## Brief
Give again, unaltered, the lines of the listing below that run from the line having "With aspartate in" through the line having "Co-folded model of".
╭─ Records for the task
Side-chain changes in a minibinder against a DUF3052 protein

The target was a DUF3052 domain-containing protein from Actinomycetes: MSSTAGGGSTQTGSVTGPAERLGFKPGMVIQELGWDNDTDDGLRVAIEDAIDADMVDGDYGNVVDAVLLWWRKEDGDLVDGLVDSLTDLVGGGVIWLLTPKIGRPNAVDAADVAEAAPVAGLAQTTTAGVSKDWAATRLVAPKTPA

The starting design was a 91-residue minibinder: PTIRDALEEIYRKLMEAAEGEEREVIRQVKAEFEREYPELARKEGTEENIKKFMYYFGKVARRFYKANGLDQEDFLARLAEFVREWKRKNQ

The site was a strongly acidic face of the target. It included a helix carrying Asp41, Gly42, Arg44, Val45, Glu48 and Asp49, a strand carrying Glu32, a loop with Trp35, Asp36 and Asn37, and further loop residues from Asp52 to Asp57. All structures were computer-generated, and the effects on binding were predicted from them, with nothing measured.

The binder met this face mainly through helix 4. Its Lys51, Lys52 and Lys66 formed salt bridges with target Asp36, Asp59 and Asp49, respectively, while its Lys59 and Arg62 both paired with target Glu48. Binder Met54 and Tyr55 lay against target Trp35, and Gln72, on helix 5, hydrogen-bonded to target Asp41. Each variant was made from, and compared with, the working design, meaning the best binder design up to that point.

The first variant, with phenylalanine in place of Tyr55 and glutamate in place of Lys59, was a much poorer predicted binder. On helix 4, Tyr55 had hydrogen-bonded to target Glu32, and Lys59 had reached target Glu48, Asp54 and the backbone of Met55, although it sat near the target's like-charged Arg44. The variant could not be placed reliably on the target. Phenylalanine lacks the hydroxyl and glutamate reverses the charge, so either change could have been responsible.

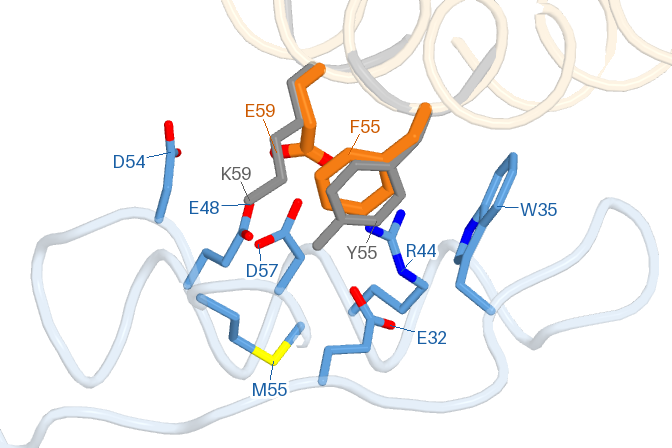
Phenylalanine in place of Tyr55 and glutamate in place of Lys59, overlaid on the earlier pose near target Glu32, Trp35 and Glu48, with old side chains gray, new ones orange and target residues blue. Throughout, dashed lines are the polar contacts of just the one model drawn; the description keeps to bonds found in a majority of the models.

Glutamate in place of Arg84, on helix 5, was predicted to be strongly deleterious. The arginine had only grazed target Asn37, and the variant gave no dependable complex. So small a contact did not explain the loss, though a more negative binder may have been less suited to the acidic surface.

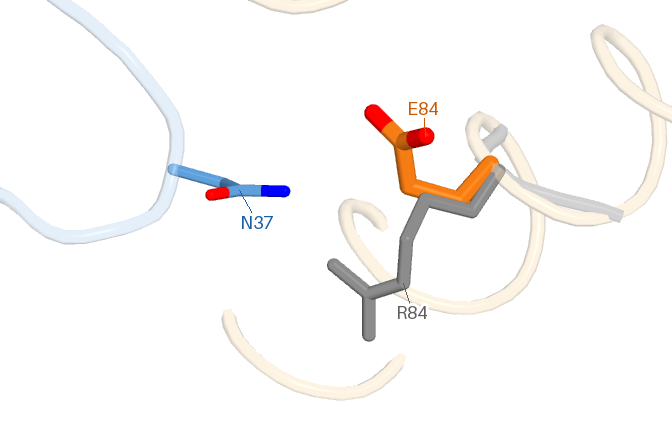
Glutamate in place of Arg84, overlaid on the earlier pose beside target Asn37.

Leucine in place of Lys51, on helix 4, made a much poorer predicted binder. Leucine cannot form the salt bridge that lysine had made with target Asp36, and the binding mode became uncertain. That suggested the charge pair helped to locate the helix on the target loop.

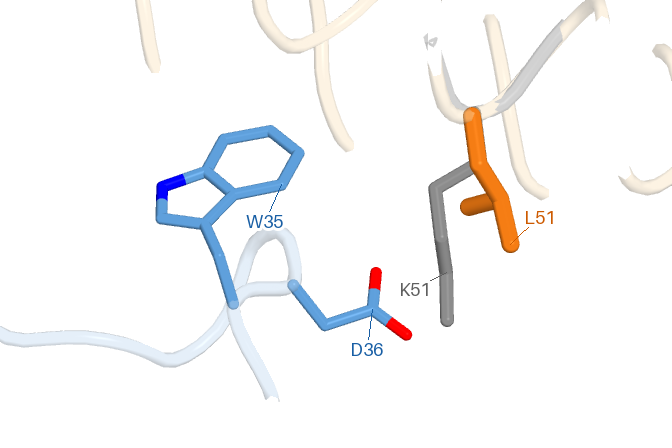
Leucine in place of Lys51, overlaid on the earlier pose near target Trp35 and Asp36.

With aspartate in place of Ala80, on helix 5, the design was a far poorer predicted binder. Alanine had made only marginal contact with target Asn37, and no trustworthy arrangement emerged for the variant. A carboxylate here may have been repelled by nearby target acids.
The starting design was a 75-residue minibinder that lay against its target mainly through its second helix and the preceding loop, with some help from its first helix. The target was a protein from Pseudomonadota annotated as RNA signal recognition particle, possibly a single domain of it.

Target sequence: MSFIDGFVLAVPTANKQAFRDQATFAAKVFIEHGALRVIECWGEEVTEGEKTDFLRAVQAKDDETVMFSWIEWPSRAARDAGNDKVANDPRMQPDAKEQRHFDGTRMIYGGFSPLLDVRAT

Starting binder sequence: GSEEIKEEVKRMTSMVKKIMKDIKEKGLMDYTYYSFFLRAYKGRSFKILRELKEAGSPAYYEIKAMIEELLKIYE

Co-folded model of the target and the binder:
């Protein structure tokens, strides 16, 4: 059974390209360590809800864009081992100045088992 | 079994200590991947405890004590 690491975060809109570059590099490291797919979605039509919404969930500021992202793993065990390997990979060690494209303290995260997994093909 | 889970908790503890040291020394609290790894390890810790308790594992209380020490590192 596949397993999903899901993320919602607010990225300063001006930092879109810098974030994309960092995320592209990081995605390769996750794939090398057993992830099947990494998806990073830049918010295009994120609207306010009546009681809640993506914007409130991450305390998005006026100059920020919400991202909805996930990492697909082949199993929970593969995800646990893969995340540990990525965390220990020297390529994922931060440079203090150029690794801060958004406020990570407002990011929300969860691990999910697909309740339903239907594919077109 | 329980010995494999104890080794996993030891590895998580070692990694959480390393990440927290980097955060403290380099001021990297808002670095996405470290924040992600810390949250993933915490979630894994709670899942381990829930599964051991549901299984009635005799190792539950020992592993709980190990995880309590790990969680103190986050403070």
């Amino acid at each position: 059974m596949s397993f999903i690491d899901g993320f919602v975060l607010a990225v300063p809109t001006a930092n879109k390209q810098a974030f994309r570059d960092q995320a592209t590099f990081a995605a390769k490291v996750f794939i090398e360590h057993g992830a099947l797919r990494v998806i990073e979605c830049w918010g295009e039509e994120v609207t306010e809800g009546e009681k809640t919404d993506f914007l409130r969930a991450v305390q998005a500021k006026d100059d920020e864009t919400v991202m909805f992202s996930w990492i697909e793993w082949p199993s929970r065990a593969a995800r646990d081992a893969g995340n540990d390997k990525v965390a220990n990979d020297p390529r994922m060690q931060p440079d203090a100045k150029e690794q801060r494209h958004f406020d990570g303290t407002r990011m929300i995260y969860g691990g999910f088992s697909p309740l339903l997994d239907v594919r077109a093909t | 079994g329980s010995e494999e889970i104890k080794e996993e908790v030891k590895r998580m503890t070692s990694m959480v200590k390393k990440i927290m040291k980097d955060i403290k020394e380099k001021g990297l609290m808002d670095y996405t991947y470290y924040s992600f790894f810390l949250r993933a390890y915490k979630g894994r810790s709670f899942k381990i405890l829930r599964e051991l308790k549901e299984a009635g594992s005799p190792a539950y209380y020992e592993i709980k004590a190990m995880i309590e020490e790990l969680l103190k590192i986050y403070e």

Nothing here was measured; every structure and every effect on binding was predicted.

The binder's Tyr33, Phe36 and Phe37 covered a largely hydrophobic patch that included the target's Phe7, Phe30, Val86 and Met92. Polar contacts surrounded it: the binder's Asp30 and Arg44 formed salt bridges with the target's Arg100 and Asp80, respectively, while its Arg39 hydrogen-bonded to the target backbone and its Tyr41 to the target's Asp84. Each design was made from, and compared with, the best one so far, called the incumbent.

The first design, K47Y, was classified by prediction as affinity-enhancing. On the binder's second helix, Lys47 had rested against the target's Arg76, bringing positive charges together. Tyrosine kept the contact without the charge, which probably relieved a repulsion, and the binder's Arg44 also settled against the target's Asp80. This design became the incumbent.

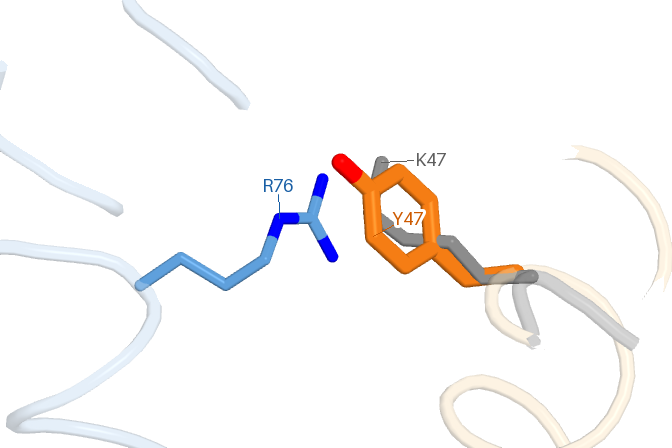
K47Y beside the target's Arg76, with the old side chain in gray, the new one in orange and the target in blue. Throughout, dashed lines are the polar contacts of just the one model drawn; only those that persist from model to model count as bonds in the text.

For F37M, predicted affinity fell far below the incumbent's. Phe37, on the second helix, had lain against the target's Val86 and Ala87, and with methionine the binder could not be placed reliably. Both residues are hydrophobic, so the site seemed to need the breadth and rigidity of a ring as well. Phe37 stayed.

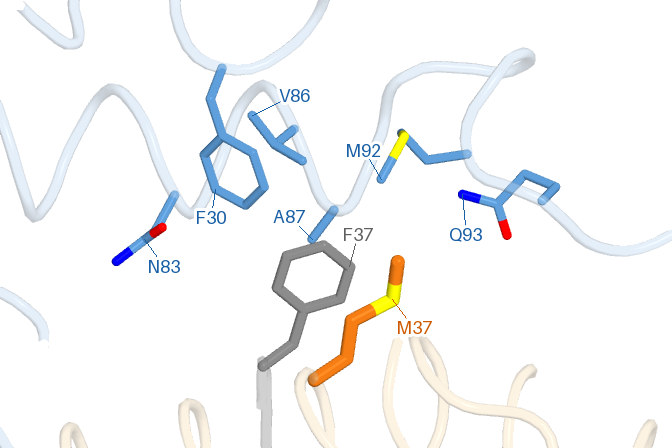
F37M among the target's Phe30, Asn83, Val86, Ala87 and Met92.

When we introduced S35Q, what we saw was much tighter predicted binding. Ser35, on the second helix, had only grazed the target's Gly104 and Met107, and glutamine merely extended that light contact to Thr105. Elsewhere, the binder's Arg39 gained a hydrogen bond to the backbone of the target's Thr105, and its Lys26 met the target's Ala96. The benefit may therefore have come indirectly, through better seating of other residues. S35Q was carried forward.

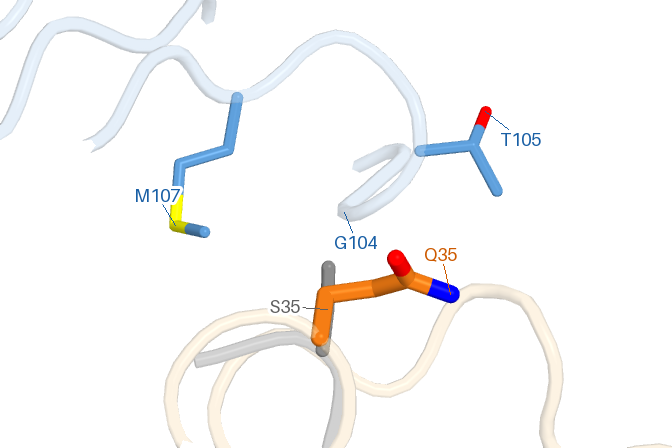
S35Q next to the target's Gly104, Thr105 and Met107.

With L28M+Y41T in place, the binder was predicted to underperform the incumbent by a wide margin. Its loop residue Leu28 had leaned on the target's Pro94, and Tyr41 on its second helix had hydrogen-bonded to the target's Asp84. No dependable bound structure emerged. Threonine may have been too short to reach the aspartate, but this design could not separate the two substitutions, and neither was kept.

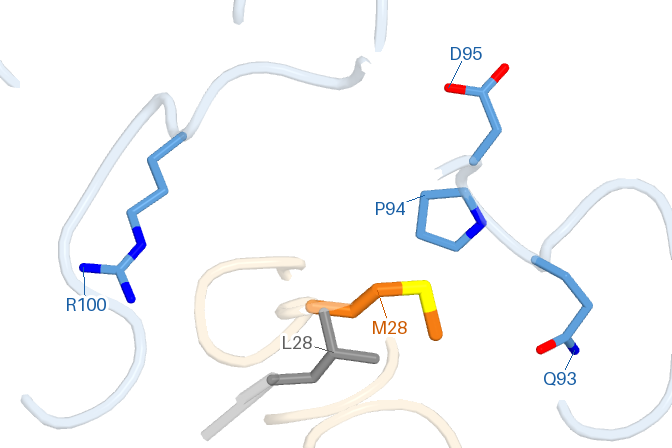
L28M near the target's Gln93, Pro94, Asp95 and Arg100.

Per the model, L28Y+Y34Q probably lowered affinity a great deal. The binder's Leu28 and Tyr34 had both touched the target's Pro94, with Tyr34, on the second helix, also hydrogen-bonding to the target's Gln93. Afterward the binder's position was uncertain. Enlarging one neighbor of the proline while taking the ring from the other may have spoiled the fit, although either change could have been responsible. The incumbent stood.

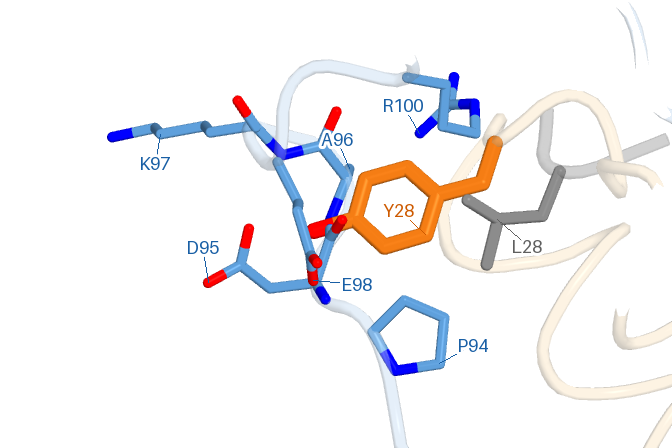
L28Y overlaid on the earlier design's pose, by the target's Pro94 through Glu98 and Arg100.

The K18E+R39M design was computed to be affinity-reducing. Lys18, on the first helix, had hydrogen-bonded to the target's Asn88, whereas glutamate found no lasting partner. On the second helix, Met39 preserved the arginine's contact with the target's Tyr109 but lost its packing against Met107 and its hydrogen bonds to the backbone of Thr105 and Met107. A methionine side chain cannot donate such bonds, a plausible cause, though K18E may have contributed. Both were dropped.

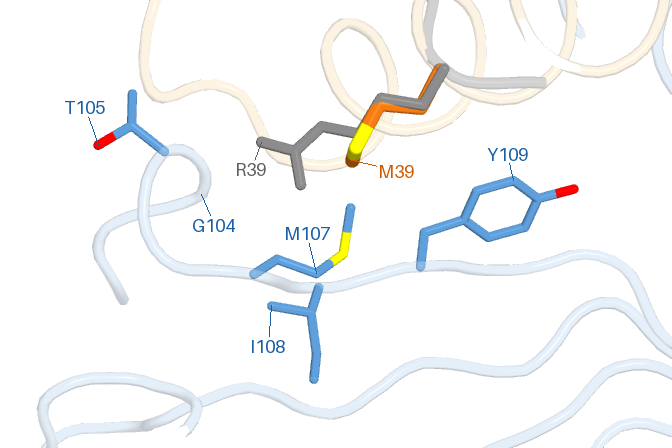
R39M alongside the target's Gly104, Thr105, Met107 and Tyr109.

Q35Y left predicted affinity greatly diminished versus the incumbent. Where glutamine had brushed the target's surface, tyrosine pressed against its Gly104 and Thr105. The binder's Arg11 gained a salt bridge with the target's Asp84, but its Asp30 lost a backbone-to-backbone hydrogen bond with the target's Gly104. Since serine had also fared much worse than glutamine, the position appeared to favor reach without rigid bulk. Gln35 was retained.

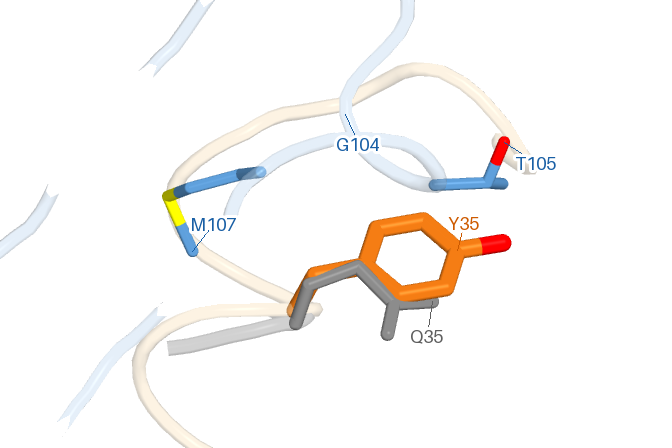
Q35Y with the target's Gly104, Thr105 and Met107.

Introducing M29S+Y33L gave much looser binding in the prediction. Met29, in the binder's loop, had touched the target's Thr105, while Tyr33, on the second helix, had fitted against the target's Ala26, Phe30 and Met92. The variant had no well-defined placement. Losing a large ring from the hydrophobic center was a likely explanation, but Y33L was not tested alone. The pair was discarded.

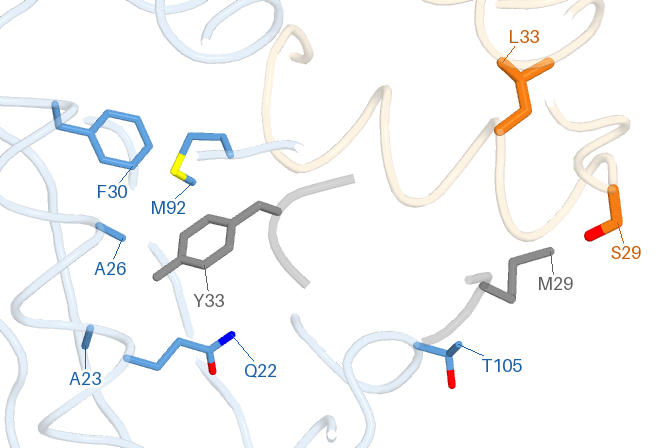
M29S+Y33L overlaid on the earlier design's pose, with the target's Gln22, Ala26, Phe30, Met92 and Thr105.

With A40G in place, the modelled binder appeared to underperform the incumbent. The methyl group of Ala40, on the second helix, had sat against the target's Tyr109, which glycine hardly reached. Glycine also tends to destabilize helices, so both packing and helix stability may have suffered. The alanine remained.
╰─
## Completed exercise
With aspartate in place of Ala80, on helix 5, the design was a far poorer predicted binder. Alanine had made only marginal contact with target Asn37, and no trustworthy arrangement emerged for the variant. A carboxylate here may have been repelled by nearby target acids.
The starting design was a 75-residue minibinder that lay against its target mainly through its second helix and the preceding loop, with some help from its first helix. The target was a protein from Pseudomonadota annotated as RNA signal recognition particle, possibly a single domain of it.

Target sequence: MSFIDGFVLAVPTANKQAFRDQATFAAKVFIEHGALRVIECWGEEVTEGEKTDFLRAVQAKDDETVMFSWIEWPSRAARDAGNDKVANDPRMQPDAKEQRHFDGTRMIYGGFSPLLDVRAT

Starting binder sequence: GSEEIKEEVKRMTSMVKKIMKDIKEKGLMDYTYYSFFLRAYKGRSFKILRELKEAGSPAYYEIKAMIEELLKIYE

Co-folded model of the target and the binder:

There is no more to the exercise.